— Mais bien sûr, Albert, t’as raison. On nous ment. Le dérèglement climatique, c’est une invention. D’ailleurs, la preuve : l’autre matin, il faisait froid.
— Voilà.
— Imparable. Donc si je comprends bien, quand il fait chaud plusieurs années de suite, ce n’est pas une preuve ; quand les records tombent, ce n’est pas une preuve ; quand les glaciers reculent, ce n’est pas une preuve ; quand les sécheresses s’allongent, ce n’est pas une preuve ; quand les incendies se multiplient, ce n’est pas une preuve ; quand les inondations ravagent des villages, ce n’est pas une preuve ; quand les agriculteurs voient les saisons se décaler, ce n’est pas une preuve. Mais si Albert a mis un pull un jeudi matin, alors là, toute la climatologie mondiale s’effondre.
— Exactement.
— C’est beau, la méthode scientifique en charentaises. Mais tu sais, Albert, c’est justement pour cela qu’on parle de plus en plus de dérèglement climatique, pas seulement de réchauffement. Parce que le problème, ce n’est pas qu’il fasse chaud tous les jours, partout, tout le temps. Le problème, c’est que les équilibres se cassent, que les extrêmes deviennent plus violents, plus fréquents, plus imprévisibles. Des canicules ici, des pluies torrentielles là, des sécheresses ailleurs, des incendies, des sols épuisés, des cours d’eau à sec, des récoltes abîmées. Sur la planète, en France, dans le Sud, dans le Var aussi. Mais bien sûr, Albert, si un matin de janvier il faut gratter le pare-brise, c’est que tout cela n’existe pas.
— Tu vois.
— Je vois surtout que c’est pratique. Dès qu’un fait dérange, on le transforme en anecdote. Dès qu’une tendance apparaît, on cherche une exception. Dès qu’un scientifique parle, on dégaine un cousin qui “a toujours connu des étés chauds”. Dès qu’un graphique montre une évolution, on répond : “Moi, je regarde par ma fenêtre.” C’est vrai qu’une fenêtre, Albert, c’est plus fiable que des satellites, des stations météo, des relevés océaniques et des décennies de recherche. Surtout si la fenêtre donne sur Facebook.
— On nous manipule.
— Mais évidemment. Les scientifiques mentent, les universités mentent, les satellites mentent, les stations météo mentent, les océans mentent, les glaciers mentent, les agriculteurs mentent, les pompiers mentent, les assureurs mentent.
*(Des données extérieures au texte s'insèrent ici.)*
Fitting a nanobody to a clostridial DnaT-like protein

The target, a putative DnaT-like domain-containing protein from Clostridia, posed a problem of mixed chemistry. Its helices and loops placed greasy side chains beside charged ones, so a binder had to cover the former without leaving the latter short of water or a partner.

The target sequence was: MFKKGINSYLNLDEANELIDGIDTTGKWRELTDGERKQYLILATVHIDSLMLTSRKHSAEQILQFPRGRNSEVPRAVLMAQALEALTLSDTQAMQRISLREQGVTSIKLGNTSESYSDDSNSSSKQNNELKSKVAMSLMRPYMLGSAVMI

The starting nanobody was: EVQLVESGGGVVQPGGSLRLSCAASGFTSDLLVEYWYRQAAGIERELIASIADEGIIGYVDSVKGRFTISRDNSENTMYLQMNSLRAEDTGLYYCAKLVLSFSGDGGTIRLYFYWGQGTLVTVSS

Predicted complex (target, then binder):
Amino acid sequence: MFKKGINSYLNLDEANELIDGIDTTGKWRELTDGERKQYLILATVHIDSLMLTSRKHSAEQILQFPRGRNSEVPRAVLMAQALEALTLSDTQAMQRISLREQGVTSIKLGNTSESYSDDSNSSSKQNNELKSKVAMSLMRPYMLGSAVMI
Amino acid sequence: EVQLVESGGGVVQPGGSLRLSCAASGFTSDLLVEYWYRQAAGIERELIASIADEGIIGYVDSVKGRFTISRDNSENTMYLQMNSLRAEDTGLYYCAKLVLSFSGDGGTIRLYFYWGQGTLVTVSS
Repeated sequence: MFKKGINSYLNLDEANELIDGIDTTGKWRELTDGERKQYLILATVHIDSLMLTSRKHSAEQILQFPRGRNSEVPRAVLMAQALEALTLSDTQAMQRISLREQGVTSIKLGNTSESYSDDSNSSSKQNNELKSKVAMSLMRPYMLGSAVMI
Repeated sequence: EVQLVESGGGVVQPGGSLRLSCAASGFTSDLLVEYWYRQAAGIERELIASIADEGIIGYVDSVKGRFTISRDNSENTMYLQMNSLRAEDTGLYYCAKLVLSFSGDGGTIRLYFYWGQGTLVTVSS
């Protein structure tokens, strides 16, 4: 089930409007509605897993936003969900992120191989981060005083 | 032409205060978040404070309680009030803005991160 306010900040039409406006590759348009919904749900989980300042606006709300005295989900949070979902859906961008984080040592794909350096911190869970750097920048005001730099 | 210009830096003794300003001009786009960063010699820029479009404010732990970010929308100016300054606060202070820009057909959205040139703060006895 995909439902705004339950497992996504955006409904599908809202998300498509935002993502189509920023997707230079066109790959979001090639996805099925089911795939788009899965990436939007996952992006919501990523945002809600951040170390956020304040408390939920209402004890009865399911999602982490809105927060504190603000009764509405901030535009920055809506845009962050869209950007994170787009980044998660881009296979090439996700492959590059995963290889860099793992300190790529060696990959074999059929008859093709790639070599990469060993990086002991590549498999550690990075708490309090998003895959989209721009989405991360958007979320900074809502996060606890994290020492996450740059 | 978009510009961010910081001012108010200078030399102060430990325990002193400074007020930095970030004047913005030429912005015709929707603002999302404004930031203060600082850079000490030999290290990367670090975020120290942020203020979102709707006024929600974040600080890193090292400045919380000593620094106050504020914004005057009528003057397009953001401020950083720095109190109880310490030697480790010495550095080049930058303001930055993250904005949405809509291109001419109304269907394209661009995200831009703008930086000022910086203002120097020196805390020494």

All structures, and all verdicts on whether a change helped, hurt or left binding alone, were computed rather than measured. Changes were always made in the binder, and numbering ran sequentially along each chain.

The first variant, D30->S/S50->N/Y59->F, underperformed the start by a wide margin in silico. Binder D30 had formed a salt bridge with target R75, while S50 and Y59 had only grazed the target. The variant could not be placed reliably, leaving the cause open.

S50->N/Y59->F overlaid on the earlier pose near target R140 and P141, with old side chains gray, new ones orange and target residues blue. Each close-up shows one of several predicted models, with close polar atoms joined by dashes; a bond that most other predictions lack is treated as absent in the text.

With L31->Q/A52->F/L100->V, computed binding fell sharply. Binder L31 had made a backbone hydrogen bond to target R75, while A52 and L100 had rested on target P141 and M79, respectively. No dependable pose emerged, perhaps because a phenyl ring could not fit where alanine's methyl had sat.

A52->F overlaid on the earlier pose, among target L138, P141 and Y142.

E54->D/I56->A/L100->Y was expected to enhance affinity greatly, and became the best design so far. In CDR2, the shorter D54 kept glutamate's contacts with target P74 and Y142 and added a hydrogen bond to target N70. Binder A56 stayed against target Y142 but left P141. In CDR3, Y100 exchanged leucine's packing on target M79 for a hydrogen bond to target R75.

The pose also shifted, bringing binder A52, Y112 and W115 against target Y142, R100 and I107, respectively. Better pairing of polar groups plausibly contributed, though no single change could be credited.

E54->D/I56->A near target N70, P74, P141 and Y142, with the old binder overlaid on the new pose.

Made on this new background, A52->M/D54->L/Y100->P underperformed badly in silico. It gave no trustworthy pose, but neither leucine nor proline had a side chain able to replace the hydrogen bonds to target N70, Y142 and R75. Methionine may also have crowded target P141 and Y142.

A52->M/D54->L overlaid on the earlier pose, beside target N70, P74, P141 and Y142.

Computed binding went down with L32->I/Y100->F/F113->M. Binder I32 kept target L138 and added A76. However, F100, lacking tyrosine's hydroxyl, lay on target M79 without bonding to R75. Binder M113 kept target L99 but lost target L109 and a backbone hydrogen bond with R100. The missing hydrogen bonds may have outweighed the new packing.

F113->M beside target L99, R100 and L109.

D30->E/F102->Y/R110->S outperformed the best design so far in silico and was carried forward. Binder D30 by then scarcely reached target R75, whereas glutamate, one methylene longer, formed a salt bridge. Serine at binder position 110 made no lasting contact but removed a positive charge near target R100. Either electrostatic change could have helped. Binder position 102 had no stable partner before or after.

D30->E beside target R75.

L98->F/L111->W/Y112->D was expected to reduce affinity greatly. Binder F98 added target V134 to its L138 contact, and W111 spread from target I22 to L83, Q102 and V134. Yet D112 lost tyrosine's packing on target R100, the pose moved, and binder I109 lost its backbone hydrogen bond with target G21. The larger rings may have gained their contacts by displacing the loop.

Des pays qui ne sont d’accord sur presque rien auraient donc réussi à s’entendre parfaitement sur un gigantesque mensonge climatique mondial. Sans fuite majeure. Sans preuve solide. Sans qu’aucun rival n’ait intérêt à tout révéler. Impressionnant.
— Voila
— Et puisque ce complot est aussi puissant, Albert, j’ai une inquiétude. S’ils contrôlent les scientifiques, les gouvernements, les médias, les satellites et les relevés de température, comment peux-tu être sûr qu’ils ne truquent pas aussi les élections ? La présidentielle, par exemple. Franchement, à ta place, je ne prendrais aucun risque : n’allez plus voter. Si le complot mondial connaît la température moyenne des océans, il connaît sûrement déjà ton bulletin avant même que tu arrives au bureau.
— …
— Tu vois, Albert, le problème des théories du complot, c’est qu’au début elles prétendent expliquer un détail. Puis elles doivent expliquer une contradiction. Puis une autre. Puis encore une autre. Et à chaque étape, il faut ajouter de nouveaux mensonges, de nouveaux complices, de nouvelles manipulations. Jusqu’au moment où il devient plus simple de croire que le monde entier ment que d’accepter qu’on puisse s’être trompé. Et quand on en arrive là, ce n’est plus la réalité qu’on remet en cause. C’est la possibilité même de la reconnaître.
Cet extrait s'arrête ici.